Your instructions: Transcribe each line below verbatim; pictures excluded.

Records from a data source:
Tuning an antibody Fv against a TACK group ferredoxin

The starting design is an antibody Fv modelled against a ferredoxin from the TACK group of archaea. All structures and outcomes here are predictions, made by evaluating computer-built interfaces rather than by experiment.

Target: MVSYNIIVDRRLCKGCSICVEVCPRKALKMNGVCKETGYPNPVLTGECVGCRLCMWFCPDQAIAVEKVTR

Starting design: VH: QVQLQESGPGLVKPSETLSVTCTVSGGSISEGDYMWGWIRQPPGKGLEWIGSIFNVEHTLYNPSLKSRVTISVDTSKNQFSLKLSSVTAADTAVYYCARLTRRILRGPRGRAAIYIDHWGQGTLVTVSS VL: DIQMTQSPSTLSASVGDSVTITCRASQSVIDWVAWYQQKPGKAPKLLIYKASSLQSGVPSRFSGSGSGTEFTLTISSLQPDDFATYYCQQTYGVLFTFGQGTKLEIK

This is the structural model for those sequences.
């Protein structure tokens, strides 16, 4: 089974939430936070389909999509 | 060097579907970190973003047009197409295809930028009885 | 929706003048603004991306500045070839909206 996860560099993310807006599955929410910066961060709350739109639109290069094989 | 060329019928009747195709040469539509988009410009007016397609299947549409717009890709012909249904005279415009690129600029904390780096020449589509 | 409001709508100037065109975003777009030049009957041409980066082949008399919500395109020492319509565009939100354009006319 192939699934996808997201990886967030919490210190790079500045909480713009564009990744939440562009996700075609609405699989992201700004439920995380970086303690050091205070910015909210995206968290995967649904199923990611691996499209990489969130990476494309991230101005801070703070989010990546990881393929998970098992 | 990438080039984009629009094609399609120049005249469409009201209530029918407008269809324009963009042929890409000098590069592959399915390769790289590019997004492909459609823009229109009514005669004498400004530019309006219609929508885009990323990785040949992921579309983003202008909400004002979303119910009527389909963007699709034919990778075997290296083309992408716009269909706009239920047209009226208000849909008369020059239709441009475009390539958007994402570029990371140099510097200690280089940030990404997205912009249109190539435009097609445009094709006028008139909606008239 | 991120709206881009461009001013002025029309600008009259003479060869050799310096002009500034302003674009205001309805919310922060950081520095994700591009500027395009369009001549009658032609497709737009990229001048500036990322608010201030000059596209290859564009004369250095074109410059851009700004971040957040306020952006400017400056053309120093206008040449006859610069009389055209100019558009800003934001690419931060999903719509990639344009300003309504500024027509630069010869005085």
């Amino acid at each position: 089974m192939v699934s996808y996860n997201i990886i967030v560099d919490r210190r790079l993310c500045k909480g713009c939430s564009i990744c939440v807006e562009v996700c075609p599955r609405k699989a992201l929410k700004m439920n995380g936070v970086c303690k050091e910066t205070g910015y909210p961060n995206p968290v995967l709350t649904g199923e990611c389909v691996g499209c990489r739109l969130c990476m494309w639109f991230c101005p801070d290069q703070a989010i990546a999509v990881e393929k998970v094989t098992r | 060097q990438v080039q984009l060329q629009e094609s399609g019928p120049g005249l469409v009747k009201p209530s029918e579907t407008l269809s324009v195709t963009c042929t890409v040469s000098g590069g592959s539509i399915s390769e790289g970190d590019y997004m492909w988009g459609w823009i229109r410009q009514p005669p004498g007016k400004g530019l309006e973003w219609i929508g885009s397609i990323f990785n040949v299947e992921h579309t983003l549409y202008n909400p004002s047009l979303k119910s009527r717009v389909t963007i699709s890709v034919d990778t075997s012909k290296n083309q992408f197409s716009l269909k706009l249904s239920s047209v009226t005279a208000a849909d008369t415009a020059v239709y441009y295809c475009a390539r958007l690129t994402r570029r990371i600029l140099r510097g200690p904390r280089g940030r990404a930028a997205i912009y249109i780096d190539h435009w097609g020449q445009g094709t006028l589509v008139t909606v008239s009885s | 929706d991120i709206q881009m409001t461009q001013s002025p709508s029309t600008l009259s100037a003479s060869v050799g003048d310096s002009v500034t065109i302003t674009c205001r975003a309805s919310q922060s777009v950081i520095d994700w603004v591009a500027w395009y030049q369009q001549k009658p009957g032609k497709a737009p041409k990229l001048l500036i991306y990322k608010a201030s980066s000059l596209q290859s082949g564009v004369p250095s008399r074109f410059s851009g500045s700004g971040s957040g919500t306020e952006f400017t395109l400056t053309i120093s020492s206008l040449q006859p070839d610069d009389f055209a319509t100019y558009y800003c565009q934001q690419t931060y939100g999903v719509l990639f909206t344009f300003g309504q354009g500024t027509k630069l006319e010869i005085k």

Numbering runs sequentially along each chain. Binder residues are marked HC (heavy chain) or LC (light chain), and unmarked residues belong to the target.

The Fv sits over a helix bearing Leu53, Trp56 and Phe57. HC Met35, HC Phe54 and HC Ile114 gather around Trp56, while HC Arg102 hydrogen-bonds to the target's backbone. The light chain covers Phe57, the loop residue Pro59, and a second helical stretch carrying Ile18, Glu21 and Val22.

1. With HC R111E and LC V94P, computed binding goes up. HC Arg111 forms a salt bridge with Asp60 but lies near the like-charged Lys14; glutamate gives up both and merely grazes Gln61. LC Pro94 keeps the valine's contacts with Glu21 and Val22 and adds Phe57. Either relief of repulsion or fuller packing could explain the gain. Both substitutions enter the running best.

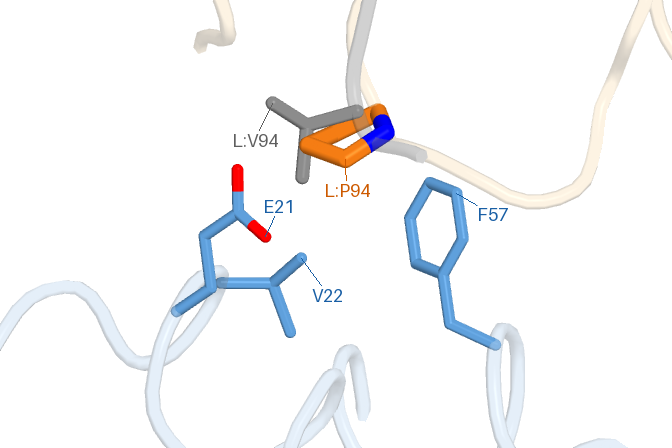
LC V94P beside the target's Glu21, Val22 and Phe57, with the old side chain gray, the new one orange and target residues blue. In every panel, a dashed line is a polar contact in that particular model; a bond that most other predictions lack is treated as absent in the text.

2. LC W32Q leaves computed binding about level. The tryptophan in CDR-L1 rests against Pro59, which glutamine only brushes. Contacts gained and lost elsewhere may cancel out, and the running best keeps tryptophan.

Task answer:
Tuning an antibody Fv against a TACK group ferredoxin

The starting design is an antibody Fv modelled against a ferredoxin from the TACK group of archaea. All structures and outcomes here are predictions, made by evaluating computer-built interfaces rather than by experiment.

Target: MVSYNIIVDRRLCKGCSICVEVCPRKALKMNGVCKETGYPNPVLTGECVGCRLCMWFCPDQAIAVEKVTR

Starting design: VH: QVQLQESGPGLVKPSETLSVTCTVSGGSISEGDYMWGWIRQPPGKGLEWIGSIFNVEHTLYNPSLKSRVTISVDTSKNQFSLKLSSVTAADTAVYYCARLTRRILRGPRGRAAIYIDHWGQGTLVTVSS VL: DIQMTQSPSTLSASVGDSVTITCRASQSVIDWVAWYQQKPGKAPKLLIYKASSLQSGVPSRFSGSGSGTEFTLTISSLQPDDFATYYCQQTYGVLFTFGQGTKLEIK

This is the structural model for those sequences.
């Protein structure tokens, strides 16, 4: 089974939430936070389909999509 | 060097579907970190973003047009197409295809930028009885 | 929706003048603004991306500045070839909206 996860560099993310807006599955929410910066961060709350739109639109290069094989 | 060329019928009747195709040469539509988009410009007016397609299947549409717009890709012909249904005279415009690129600029904390780096020449589509 | 409001709508100037065109975003777009030049009957041409980066082949008399919500395109020492319509565009939100354009006319 192939699934996808997201990886967030919490210190790079500045909480713009564009990744939440562009996700075609609405699989992201700004439920995380970086303690050091205070910015909210995206968290995967649904199923990611691996499209990489969130990476494309991230101005801070703070989010990546990881393929998970098992 | 990438080039984009629009094609399609120049005249469409009201209530029918407008269809324009963009042929890409000098590069592959399915390769790289590019997004492909459609823009229109009514005669004498400004530019309006219609929508885009990323990785040949992921579309983003202008909400004002979303119910009527389909963007699709034919990778075997290296083309992408716009269909706009239920047209009226208000849909008369020059239709441009475009390539958007994402570029990371140099510097200690280089940030990404997205912009249109190539435009097609445009094709006028008139909606008239 | 991120709206881009461009001013002025029309600008009259003479060869050799310096002009500034302003674009205001309805919310922060950081520095994700591009500027395009369009001549009658032609497709737009990229001048500036990322608010201030000059596209290859564009004369250095074109410059851009700004971040957040306020952006400017400056053309120093206008040449006859610069009389055209100019558009800003934001690419931060999903719509990639344009300003309504500024027509630069010869005085």
């Amino acid at each position: 089974m192939v699934s996808y996860n997201i990886i967030v560099d919490r210190r790079l993310c500045k909480g713009c939430s564009i990744c939440v807006e562009v996700c075609p599955r609405k699989a992201l929410k700004m439920n995380g936070v970086c303690k050091e910066t205070g910015y909210p961060n995206p968290v995967l709350t649904g199923e990611c389909v691996g499209c990489r739109l969130c990476m494309w639109f991230c101005p801070d290069q703070a989010i990546a999509v990881e393929k998970v094989t098992r | 060097q990438v080039q984009l060329q629009e094609s399609g019928p120049g005249l469409v009747k009201p209530s029918e579907t407008l269809s324009v195709t963009c042929t890409v040469s000098g590069g592959s539509i399915s390769e790289g970190d590019y997004m492909w988009g459609w823009i229109r410009q009514p005669p004498g007016k400004g530019l309006e973003w219609i929508g885009s397609i990323f990785n040949v299947e992921h579309t983003l549409y202008n909400p004002s047009l979303k119910s009527r717009v389909t963007i699709s890709v034919d990778t075997s012909k290296n083309q992408f197409s716009l269909k706009l249904s239920s047209v009226t005279a208000a849909d008369t415009a020059v239709y441009y295809c475009a390539r958007l690129t994402r570029r990371i600029l140099r510097g200690p904390r280089g940030r990404a930028a997205i912009y249109i780096d190539h435009w097609g020449q445009g094709t006028l589509v008139t909606v008239s009885s | 929706d991120i709206q881009m409001t461009q001013s002025p709508s029309t600008l009259s100037a003479s060869v050799g003048d310096s002009v500034t065109i302003t674009c205001r975003a309805s919310q922060s777009v950081i520095d994700w603004v591009a500027w395009y030049q369009q001549k009658p009957g032609k497709a737009p041409k990229l001048l500036i991306y990322k608010a201030s980066s000059l596209q290859s082949g564009v004369p250095s008399r074109f410059s851009g500045s700004g971040s957040g919500t306020e952006f400017t395109l400056t053309i120093s020492s206008l040449q006859p070839d610069d009389f055209a319509t100019y558009y800003c565009q934001q690419t931060y939100g999903v719509l990639f909206t344009f300003g309504q354009g500024t027509k630069l006319e010869i005085k």

Numbering runs sequentially along each chain. Binder residues are marked HC (heavy chain) or LC (light chain), and unmarked residues belong to the target.

The Fv sits over a helix bearing Leu53, Trp56 and Phe57. HC Met35, HC Phe54 and HC Ile114 gather around Trp56, while HC Arg102 hydrogen-bonds to the target's backbone. The light chain covers Phe57, the loop residue Pro59, and a second helical stretch carrying Ile18, Glu21 and Val22.

1. With HC R111E and LC V94P, computed binding goes up. HC Arg111 forms a salt bridge with Asp60 but lies near the like-charged Lys14; glutamate gives up both and merely grazes Gln61. LC Pro94 keeps the valine's contacts with Glu21 and Val22 and adds Phe57. Either relief of repulsion or fuller packing could explain the gain. Both substitutions enter the running best.

LC V94P beside the target's Glu21, Val22 and Phe57, with the old side chain gray, the new one orange and target residues blue. In every panel, a dashed line is a polar contact in that particular model; a bond that most other predictions lack is treated as absent in the text.

2. LC W32Q leaves computed binding about level. The tryptophan in CDR-L1 rests against Pro59, which glutamine only brushes. Contacts gained and lost elsewhere may cancel out, and the running best keeps tryptophan.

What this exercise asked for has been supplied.